Comparative Analysis: MCP vs Traditional APIs
Feature
Traditional APIs
Model Context Protocol (MCP)
Tool Usage
Manual, bespoke code
Dynamic, standardized calls
Prompt Interaction
Basic text-based
Structured and context-aware
Context Handling
Limited
Integrated, built-in
Discovery
Manual
Dynamic and introspective
Security
Varies widely
Enforced mechanisms
MCP Architecture Overview
Fig. 1: MCP Client-Server Architecture.
MCP Core Concepts
Resources
Structured External Data: Exposes content such as text, audio, PDFs, system logs, and databases.
Types: Text Resources (e.g., JSON, source code) and Binary Resources (e.g., PDFs, videos).
Discovery: Via endpoints like resources/list and URI templates.
Prompts
Reusable Templates: For standardized LLM interactions.
Dynamic Context Injection: Supports arguments and multi-step workflows.
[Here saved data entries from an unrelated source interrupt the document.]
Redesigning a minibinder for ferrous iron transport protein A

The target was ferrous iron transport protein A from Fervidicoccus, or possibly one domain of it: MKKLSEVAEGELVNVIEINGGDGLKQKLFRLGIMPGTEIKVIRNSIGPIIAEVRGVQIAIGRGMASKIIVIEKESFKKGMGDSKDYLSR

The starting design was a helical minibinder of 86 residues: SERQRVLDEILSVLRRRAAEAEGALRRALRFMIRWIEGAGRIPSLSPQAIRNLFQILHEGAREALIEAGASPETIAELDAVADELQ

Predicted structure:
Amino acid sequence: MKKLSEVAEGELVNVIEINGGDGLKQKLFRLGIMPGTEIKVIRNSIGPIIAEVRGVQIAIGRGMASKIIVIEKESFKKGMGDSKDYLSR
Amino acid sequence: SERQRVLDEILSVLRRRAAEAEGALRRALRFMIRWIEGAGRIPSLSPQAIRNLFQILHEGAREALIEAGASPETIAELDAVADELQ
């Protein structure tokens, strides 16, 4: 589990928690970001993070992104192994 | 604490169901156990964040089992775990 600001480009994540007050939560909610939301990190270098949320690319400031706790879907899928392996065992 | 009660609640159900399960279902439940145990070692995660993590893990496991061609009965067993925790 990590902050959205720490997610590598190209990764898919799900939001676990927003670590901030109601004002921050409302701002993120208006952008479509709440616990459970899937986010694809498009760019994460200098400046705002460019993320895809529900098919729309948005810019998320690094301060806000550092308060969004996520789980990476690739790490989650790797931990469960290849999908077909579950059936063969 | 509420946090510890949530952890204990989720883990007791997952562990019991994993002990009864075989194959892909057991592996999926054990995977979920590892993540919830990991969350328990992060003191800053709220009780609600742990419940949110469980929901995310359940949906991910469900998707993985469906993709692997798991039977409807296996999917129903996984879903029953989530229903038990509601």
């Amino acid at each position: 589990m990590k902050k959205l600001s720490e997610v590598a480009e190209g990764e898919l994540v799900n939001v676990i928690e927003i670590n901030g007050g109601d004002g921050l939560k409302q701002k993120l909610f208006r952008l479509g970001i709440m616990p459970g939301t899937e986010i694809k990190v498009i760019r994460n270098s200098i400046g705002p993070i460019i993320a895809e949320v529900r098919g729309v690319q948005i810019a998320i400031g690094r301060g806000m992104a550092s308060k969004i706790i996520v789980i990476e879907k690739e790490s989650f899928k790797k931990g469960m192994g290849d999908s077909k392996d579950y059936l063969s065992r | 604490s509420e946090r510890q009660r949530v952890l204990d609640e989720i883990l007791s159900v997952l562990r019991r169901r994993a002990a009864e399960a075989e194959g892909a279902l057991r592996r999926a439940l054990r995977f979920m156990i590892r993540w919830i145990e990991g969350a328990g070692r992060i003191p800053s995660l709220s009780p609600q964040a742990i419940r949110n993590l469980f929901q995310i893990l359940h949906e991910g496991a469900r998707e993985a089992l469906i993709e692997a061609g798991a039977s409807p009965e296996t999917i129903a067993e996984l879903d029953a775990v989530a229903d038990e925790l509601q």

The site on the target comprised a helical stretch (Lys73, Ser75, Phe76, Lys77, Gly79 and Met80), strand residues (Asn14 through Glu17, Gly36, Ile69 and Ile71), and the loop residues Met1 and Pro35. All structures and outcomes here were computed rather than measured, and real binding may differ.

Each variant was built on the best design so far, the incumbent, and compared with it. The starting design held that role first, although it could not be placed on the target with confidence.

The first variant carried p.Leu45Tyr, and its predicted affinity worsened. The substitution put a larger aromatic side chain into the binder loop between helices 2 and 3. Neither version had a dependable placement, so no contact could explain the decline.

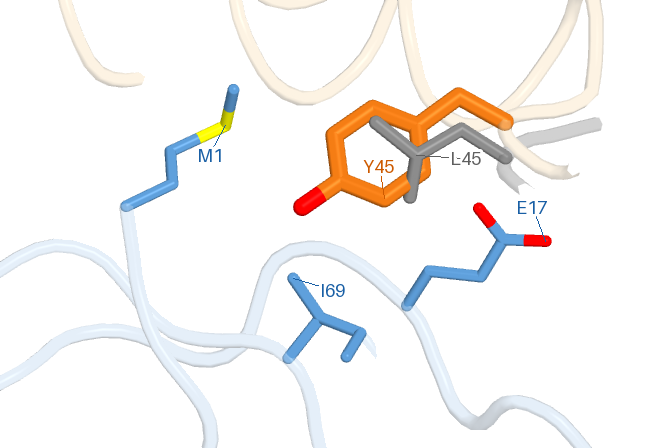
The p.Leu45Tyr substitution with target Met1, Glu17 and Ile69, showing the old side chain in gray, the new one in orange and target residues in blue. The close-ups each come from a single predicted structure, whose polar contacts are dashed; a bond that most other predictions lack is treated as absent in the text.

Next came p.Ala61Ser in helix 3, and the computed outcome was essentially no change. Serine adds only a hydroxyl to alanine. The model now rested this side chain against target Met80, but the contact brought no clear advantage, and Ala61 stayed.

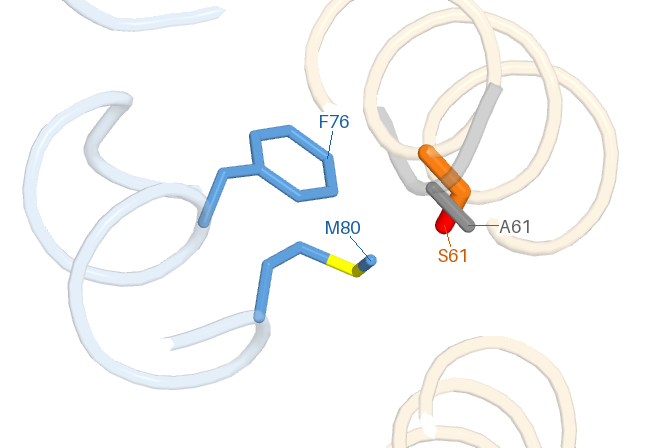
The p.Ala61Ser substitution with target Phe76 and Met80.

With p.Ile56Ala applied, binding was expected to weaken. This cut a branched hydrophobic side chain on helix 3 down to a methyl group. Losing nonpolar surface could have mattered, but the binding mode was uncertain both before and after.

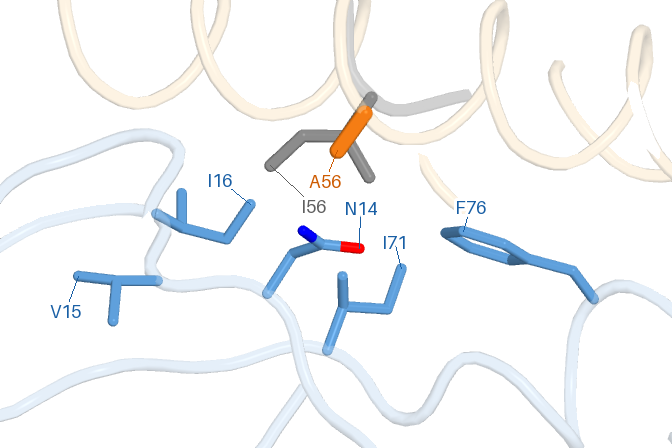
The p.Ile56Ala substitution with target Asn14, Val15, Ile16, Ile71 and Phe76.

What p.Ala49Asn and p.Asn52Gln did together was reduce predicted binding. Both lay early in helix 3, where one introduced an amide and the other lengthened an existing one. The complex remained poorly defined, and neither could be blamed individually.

Access Points: Via prompts/list and prompts/get.
Tools
Fig. 2: Tools provide active invocation using defined JSON schemas.
Executable Capabilities: Trigger actions and external system calls.
Definition: Each tool is defined with a name, description, input/output schema, and validation.
Invocation: Accessed via tools/list and invoked using tools/call.
Sampling
Fig. 3: Secure and contextual LLM completions via MCP sampling.
Server-Initiated: Sends messages to the LLM through the client.
Human-in-the-Loop: Incorporates review/approval for secure execution.
Control Parameters: Enables fine-tuning (temperature, token limits, etc.).
Roots
Fig. 4: Roots define operational boundaries using URIs.
Logical Boundaries: Define scopes (directories, API endpoints) for resource access.